赵良嗣尽管态度一直非常强硬,也想了很多的办法,与金人交涉,但是阿骨打始终不出面,就连个宰相级别的人物都不出面接见赵良嗣,直让阿骨打的家奴和朝廷的一些高级官员跟赵良嗣交涉。而不论赵良嗣如何争辩,金人一概不同意。在这种情况下,赵良嗣很无奈的就带着金国的使臣李靖,回到宋朝复命。
赵良嗣回京将情况先向蔡京汇报。蔡京以自己年高体弱为由,将此事交由王甫负责。而王甫觉得此事关系重大,又带着他,到办公大厅向徽宗作了汇报。听了赵良嗣的汇报,他们分析后认为,宋金双方的分歧太大,还得继续协商。于是又派赵良嗣,以护送金国使臣李靖返国为名,再赴金国协商。同时要求,金国将营州、平州和滦州一并交还宋朝。十二月十五日,赵良嗣到达金国的兵营。这时候燕京已经被金国人攻下,成了金国人的掌上之物。此时阿骨才知道了宋军曾经两次惨败于与辽人之手的全面情况,因此他就觉得宋朝不过如此,宋朝的军队不堪一击,因此就愈发趾高气扬起来。虽然这次阿骨打接见了赵良嗣,但是在谈判当中,阿骨打让参加谈判的人对宋朝使臣大肆要挟,索取了更多的利益。阿骨打那次接见,也只是跟赵良嗣照了个面,便派骑兵,把他送回宋朝。阿骨打已经看透了宋朝急于得到燕京的心理,就趁机讨价还价。
到了宣和五年的正月初一,金国的使者李靖又奉命来到宋朝,商讨延京一带的税赋问题。徽宗照例在崇政殿接见了李靖,至于税赋的事,还是让他跟宰相王黼去商议。
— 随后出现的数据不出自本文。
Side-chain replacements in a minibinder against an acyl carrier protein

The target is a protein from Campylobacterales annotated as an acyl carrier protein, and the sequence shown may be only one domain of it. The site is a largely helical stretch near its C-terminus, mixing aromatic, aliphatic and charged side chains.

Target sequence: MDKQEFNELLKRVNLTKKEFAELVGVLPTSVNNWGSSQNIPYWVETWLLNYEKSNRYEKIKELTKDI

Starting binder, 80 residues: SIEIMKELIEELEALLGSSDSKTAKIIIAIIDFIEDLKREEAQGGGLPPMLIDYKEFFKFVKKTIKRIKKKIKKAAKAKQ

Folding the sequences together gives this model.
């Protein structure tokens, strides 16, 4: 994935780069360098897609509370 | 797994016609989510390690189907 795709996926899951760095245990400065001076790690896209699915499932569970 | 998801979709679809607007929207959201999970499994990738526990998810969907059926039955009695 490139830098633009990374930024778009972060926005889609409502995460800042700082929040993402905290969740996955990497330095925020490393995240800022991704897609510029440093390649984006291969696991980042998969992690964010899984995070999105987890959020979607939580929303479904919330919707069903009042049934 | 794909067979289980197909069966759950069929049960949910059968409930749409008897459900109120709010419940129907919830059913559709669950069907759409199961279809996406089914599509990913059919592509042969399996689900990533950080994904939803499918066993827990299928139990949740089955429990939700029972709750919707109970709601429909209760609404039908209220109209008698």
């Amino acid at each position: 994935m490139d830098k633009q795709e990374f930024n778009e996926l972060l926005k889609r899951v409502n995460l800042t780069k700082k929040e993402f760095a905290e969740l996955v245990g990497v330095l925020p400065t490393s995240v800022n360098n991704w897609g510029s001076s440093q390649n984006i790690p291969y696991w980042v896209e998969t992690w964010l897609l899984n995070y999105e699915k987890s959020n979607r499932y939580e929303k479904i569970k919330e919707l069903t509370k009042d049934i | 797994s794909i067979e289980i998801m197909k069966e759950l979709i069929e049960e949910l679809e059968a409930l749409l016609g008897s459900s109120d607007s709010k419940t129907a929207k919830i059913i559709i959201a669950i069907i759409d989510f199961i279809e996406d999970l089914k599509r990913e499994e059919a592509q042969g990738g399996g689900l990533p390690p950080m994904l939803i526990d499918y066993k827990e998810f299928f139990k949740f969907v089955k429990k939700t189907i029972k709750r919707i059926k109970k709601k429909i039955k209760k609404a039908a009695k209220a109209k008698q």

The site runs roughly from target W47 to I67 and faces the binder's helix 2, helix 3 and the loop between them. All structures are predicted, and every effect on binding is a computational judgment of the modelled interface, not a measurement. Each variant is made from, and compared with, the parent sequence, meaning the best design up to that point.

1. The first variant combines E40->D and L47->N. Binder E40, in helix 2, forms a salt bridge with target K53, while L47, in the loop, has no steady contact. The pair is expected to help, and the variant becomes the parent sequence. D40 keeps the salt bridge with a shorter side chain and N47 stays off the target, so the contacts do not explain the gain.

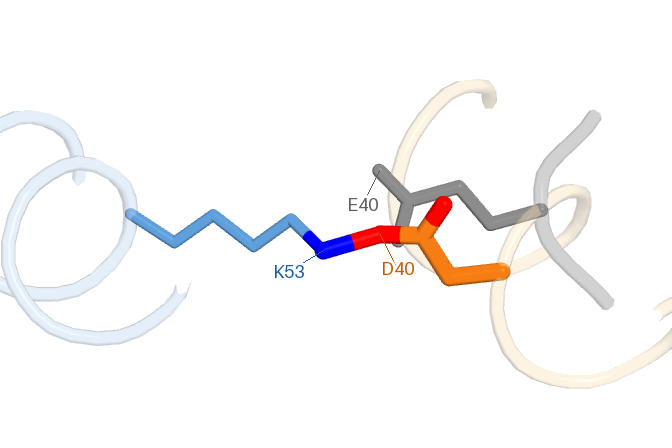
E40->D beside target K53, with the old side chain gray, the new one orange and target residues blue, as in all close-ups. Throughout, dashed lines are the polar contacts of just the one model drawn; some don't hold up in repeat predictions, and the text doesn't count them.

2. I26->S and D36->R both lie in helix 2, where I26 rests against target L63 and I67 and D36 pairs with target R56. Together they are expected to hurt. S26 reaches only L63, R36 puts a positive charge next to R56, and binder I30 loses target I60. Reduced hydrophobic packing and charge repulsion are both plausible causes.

其实这件事本来就是金人节外生枝,无理取闹,王甫就问:“当初两国签约的时候并没有提到税负一事,你们何以突然又提出这一问题来呢?”
李靖回答说,“如果贵国自己攻下了燕京,那税赋之事自然就无需说起。可如今是我们金国攻下的燕京啊,我们金国攻下燕京、反过来献给贵国,那我们当然要税赋了。”
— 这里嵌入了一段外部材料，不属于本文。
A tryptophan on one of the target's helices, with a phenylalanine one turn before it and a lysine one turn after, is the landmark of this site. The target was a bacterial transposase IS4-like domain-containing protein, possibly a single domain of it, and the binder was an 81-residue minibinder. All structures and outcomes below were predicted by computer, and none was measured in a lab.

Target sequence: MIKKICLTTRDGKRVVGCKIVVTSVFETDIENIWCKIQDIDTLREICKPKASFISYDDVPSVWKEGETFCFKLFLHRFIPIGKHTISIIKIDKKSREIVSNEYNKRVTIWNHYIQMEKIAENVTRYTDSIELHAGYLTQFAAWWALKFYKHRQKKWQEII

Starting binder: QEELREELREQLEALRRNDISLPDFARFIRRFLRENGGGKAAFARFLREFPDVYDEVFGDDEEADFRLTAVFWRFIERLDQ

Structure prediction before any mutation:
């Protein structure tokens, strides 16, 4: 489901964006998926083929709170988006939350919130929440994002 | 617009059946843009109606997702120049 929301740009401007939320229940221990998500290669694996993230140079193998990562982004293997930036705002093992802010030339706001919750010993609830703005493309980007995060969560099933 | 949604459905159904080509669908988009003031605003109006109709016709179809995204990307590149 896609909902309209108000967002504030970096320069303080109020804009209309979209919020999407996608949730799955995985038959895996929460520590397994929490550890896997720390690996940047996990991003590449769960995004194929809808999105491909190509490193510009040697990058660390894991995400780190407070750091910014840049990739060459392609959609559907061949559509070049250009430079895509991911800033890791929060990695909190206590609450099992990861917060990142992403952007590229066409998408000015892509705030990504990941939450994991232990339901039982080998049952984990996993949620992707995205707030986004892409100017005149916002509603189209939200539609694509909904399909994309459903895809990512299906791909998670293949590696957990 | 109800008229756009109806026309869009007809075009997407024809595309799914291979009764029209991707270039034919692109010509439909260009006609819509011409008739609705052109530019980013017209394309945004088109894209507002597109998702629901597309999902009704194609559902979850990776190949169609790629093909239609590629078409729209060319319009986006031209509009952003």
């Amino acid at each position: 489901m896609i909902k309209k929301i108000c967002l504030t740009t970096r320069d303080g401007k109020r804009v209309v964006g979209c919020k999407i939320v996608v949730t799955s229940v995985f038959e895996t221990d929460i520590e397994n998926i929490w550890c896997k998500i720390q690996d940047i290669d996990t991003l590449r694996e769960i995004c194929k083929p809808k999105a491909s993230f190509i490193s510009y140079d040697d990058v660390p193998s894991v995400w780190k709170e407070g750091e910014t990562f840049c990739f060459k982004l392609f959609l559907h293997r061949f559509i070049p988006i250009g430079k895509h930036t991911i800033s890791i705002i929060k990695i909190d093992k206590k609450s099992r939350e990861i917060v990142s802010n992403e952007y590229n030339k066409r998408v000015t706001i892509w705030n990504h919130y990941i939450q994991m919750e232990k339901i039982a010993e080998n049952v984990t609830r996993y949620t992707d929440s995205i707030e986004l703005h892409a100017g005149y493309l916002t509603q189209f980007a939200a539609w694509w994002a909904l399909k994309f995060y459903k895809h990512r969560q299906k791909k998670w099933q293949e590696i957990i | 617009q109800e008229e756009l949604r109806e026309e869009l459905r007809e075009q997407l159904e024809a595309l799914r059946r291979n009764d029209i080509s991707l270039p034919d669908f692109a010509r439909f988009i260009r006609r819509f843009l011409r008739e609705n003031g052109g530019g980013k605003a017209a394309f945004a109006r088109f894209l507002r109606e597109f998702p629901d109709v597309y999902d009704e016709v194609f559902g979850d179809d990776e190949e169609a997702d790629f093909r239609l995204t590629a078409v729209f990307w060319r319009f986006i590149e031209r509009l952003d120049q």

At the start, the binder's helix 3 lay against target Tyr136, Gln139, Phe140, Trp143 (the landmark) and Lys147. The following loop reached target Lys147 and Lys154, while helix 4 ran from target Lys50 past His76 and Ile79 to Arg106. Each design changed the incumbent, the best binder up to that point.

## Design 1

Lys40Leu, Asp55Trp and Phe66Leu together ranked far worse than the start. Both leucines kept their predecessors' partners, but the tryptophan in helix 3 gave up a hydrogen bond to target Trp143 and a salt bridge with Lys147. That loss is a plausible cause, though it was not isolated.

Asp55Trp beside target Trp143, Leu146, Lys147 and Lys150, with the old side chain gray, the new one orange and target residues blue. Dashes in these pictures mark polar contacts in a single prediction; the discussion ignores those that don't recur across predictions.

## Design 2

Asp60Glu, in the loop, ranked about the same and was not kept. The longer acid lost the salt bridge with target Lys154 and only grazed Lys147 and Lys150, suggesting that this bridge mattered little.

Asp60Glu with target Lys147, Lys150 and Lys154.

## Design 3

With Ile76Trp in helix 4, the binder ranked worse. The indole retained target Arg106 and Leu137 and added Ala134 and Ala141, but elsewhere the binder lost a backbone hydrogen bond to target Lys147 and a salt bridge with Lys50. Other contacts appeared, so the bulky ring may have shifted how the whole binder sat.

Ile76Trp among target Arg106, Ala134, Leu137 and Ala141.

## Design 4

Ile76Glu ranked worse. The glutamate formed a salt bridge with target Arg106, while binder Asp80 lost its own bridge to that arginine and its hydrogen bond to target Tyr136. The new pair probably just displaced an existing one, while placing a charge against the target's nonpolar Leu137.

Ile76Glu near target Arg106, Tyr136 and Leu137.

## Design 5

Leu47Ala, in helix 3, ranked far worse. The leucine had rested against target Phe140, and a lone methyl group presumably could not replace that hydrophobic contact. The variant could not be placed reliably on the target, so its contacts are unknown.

王甫当然不会同意。此消息传开之后,大宋朝廷上上下下,无不痛斥金国背信弃义,也都不同意接受金国的这一无理要求。可是,王甫再次跟李靖谈,阐明不同意税赋之事后,被李靖断然拒绝。并说:“你们同意税赋一事就继续谈,不同意则免谈,我立即回国;其它事项也没必要再谈。”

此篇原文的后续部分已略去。